Aku tidak terkejut mendengar hidupnya berakhir seperti itu: dia selalu bermain-main dengan bahaya. Kata orang, mereka yang ekstrovert lebih tidak bahagia dibanding yang introvert, dan harus membayar keterbukaan mereka dengan terus-menerus membuktikan pada diri sendiri betapa bahagia dan puas dan nyamannya mereka dalam kehidupan. Dalam kasus Athena, setidaknya, hal ini sepenuhnya benar.
(Sang Penyihir dari Portobello, Coelho 2006: 21)
"Suatu hari seseorang pernah mengatakan padaku bahwa musik diciptakan oleh Tuhan, dan gerakan-gerakan yang cepat diperlukan supaya manusia bisa bersentuhan dengan diri mereka." Kata Athena pada salah satu sore yang kami lewati bersama. "Selama bertahun-tahun, aku merasa hal ini benar, dan sekarang aku terpaksa melakukan hal yang paling sulit di dunia -- mengurangi kecepatan. Kenapa kesabaran begitu penting?"

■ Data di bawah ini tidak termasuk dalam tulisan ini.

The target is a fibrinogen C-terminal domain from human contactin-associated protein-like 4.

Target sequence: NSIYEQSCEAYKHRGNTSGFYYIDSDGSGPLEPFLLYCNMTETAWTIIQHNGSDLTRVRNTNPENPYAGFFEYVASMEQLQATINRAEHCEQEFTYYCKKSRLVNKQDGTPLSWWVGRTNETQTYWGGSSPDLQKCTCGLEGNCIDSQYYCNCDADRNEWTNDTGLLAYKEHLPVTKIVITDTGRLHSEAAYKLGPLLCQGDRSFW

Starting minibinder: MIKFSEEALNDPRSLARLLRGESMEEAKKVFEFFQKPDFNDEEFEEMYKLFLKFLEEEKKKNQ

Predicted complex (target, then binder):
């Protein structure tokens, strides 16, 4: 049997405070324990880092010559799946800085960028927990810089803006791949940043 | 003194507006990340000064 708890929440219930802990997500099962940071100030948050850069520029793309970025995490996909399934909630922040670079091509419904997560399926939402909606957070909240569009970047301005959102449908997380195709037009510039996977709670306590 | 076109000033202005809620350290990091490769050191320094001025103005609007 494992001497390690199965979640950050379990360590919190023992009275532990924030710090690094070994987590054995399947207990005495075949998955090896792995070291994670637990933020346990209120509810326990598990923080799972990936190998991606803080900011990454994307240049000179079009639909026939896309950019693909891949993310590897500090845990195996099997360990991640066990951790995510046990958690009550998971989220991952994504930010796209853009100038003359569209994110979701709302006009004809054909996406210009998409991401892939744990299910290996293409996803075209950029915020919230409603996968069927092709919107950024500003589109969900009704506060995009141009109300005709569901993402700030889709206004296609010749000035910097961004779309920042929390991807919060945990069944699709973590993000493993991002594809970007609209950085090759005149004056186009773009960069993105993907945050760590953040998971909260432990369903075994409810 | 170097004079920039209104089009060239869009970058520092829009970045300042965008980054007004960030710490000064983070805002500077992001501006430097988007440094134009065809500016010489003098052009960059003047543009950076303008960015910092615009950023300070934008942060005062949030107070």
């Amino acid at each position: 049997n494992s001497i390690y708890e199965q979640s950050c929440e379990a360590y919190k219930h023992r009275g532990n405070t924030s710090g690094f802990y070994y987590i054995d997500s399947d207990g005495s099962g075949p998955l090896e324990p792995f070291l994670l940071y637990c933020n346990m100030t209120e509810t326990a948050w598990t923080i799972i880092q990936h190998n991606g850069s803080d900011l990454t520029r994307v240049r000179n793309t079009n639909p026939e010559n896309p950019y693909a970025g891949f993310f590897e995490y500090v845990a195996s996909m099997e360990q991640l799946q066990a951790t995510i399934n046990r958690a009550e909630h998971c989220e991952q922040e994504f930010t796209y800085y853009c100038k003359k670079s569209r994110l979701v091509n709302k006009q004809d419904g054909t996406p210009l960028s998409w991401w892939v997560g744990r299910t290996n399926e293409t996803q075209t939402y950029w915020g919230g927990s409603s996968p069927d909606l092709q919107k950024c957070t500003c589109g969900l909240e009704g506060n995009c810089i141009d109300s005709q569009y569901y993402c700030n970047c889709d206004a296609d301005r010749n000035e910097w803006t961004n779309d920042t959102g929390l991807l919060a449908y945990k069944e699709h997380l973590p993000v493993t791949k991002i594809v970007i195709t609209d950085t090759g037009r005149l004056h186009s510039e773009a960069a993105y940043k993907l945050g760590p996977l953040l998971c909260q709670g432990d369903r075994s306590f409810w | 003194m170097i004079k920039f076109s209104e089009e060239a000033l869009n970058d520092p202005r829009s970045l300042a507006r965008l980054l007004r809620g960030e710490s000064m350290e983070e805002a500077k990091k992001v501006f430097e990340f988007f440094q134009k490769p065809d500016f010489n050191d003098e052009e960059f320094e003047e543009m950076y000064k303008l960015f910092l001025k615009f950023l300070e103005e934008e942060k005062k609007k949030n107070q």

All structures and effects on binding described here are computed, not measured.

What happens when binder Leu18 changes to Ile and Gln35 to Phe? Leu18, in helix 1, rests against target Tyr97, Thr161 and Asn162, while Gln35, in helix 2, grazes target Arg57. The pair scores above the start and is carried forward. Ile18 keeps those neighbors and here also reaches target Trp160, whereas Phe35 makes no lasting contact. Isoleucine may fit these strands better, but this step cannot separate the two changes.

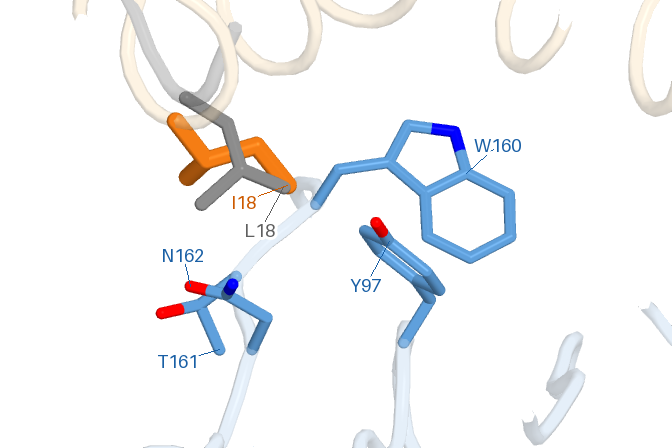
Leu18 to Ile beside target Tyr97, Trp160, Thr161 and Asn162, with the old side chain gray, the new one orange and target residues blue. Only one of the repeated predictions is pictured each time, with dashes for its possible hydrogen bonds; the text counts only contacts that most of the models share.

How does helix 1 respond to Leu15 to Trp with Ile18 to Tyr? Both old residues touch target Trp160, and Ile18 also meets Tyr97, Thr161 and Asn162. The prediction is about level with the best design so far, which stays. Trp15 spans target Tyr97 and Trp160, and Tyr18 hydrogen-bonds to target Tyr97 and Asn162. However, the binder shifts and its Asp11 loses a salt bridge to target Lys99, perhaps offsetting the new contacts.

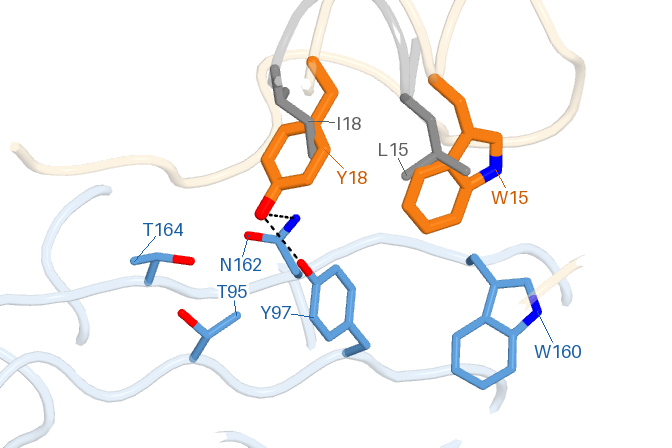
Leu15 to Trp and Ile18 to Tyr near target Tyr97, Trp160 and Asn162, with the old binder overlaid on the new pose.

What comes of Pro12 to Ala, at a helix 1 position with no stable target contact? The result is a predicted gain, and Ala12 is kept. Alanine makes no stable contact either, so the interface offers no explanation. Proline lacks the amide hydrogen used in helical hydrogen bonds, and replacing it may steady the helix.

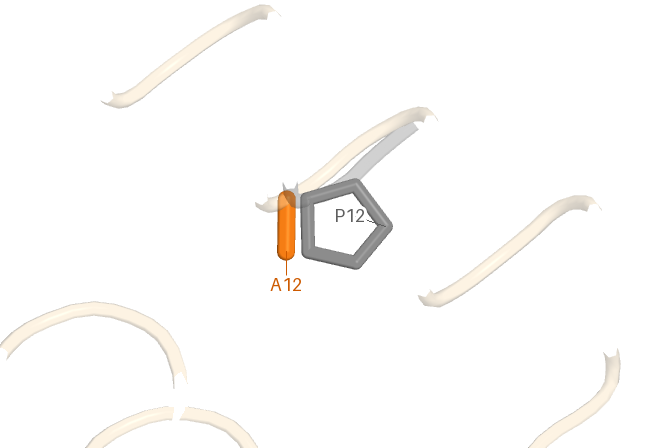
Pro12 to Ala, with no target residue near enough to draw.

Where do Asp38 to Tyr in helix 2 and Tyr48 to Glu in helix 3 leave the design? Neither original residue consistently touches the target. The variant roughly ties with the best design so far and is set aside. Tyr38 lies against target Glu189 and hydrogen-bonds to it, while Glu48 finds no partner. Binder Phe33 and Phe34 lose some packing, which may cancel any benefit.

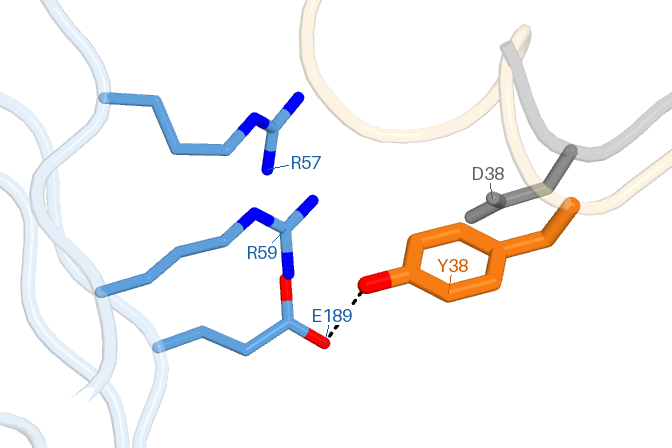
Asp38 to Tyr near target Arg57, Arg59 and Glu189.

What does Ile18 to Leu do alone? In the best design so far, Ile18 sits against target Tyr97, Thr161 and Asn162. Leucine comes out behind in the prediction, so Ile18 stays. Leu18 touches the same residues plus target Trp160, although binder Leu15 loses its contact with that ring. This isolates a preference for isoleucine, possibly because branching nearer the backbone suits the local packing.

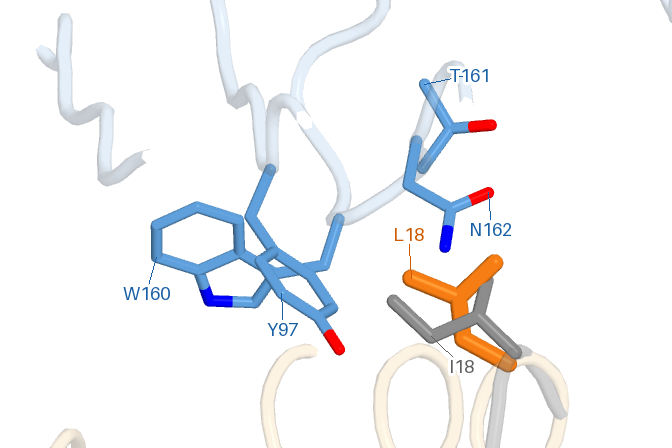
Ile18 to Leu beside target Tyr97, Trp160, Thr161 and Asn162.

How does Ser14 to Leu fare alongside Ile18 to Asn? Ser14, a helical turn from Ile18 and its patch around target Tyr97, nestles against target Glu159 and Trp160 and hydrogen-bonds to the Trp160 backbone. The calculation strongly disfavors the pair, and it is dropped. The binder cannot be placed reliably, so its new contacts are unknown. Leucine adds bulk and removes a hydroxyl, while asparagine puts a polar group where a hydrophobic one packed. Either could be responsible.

"Karena membuat kita memperhatikan."
"Tapi aku bisa menari dengan hanya mematuhi jiwaku, yang memaksaku berkonsentrasi pada sesuatu yang lebih besar daripada diriku, dan membawaku berhubungan dengan Tuhan -- kalau bisa kubilang begitu. Tarian telah menolongku mengubah banyak hal dalam hidupku, termasuk pekerjaanku. Tidakkah jiwa itu lebih penting?"
"Tentu saja, tapi jika jiwamu bisa berkomunikasi dengan otakmu, kau bahkan bisa mengubah lebih banyak hal lagi."
(Sang Penyihir dari Portobello, Coelho 2006: 95)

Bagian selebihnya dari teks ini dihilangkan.